→ **EXERCISE AIM**
Which lines run from the line with "Reply: Far weaker" to the end of the entries? Write out exactly those, leaving out the pictures.

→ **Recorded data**
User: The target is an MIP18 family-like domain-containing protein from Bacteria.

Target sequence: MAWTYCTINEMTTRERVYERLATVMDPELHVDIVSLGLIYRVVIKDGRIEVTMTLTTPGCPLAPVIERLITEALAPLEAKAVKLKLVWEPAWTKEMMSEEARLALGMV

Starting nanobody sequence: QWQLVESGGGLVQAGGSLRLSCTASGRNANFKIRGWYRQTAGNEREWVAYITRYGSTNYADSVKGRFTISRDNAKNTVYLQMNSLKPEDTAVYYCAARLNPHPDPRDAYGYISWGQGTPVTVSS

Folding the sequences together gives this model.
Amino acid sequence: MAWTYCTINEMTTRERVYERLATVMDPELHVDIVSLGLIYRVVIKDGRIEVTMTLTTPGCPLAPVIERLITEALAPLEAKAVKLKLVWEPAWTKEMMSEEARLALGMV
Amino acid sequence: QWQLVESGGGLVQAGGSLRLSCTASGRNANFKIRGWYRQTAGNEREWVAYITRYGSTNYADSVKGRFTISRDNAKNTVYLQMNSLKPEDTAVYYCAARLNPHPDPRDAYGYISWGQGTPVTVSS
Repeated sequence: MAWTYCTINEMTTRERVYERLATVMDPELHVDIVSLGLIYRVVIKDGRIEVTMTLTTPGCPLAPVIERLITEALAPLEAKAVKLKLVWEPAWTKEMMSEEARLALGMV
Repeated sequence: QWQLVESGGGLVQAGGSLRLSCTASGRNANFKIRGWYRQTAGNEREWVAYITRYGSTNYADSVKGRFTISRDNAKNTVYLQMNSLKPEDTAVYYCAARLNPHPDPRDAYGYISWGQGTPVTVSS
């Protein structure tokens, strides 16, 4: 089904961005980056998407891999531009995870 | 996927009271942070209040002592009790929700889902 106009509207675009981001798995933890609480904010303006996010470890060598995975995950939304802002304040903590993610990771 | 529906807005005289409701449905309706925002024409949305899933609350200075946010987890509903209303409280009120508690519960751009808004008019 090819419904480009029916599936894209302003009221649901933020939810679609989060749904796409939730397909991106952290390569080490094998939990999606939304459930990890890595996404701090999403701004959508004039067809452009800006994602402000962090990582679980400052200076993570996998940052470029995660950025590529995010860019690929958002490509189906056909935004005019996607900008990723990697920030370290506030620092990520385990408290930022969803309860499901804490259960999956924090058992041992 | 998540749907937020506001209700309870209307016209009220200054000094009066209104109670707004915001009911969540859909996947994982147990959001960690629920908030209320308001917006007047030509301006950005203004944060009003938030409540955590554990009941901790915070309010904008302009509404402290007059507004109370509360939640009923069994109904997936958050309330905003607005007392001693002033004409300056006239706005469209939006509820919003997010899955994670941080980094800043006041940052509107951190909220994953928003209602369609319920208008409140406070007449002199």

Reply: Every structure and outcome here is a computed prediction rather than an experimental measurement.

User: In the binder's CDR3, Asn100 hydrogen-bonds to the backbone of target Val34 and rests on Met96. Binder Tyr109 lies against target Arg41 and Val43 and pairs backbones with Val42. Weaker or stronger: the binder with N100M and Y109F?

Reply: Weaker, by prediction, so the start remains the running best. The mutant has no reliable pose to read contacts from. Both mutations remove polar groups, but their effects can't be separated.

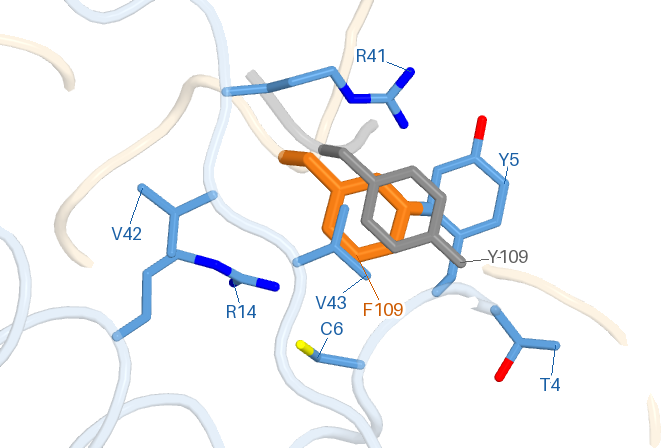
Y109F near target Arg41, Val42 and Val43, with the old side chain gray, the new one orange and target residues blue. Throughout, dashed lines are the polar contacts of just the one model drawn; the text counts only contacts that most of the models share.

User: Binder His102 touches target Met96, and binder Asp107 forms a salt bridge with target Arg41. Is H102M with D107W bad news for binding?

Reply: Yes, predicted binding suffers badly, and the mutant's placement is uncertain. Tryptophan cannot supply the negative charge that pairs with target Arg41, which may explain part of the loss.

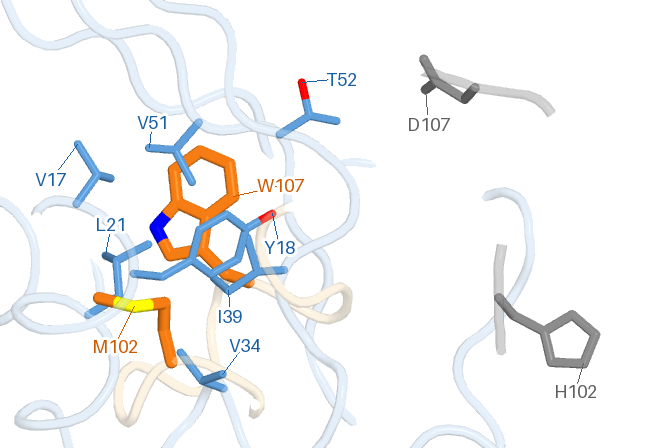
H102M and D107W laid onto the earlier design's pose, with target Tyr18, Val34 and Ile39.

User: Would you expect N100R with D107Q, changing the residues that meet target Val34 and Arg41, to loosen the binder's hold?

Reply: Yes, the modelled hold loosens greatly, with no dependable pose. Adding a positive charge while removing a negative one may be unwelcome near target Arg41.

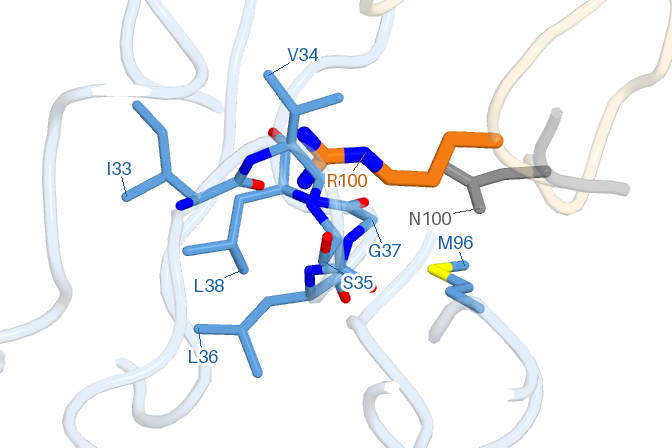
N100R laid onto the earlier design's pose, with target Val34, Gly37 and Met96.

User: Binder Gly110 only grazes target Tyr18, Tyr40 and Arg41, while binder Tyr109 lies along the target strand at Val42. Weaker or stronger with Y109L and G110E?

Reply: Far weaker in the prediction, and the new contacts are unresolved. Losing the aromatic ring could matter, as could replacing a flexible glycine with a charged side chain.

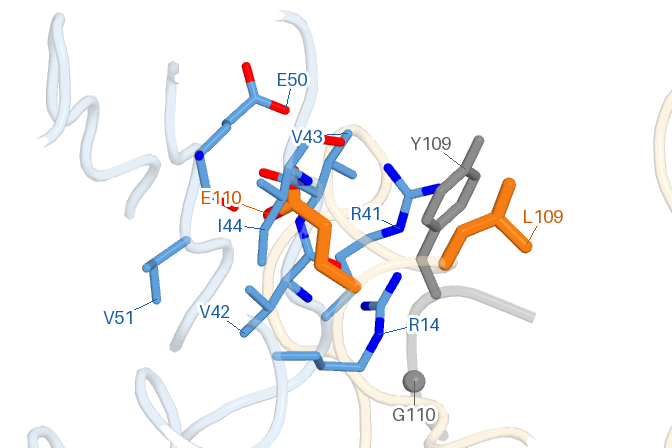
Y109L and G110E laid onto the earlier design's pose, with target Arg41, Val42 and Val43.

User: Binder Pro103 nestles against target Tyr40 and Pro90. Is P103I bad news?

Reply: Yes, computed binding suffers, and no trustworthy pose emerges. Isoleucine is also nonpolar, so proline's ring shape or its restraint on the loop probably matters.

→ **TASK RESULT**
Reply: Far weaker in the prediction, and the new contacts are unresolved. Losing the aromatic ring could matter, as could replacing a flexible glycine with a charged side chain.

Y109L and G110E laid onto the earlier design's pose, with target Arg41, Val42 and Val43.

User: Binder Pro103 nestles against target Tyr40 and Pro90. Is P103I bad news?

Reply: Yes, computed binding suffers, and no trustworthy pose emerges. Isoleucine is also nonpolar, so proline's ring shape or its restraint on the loop probably matters.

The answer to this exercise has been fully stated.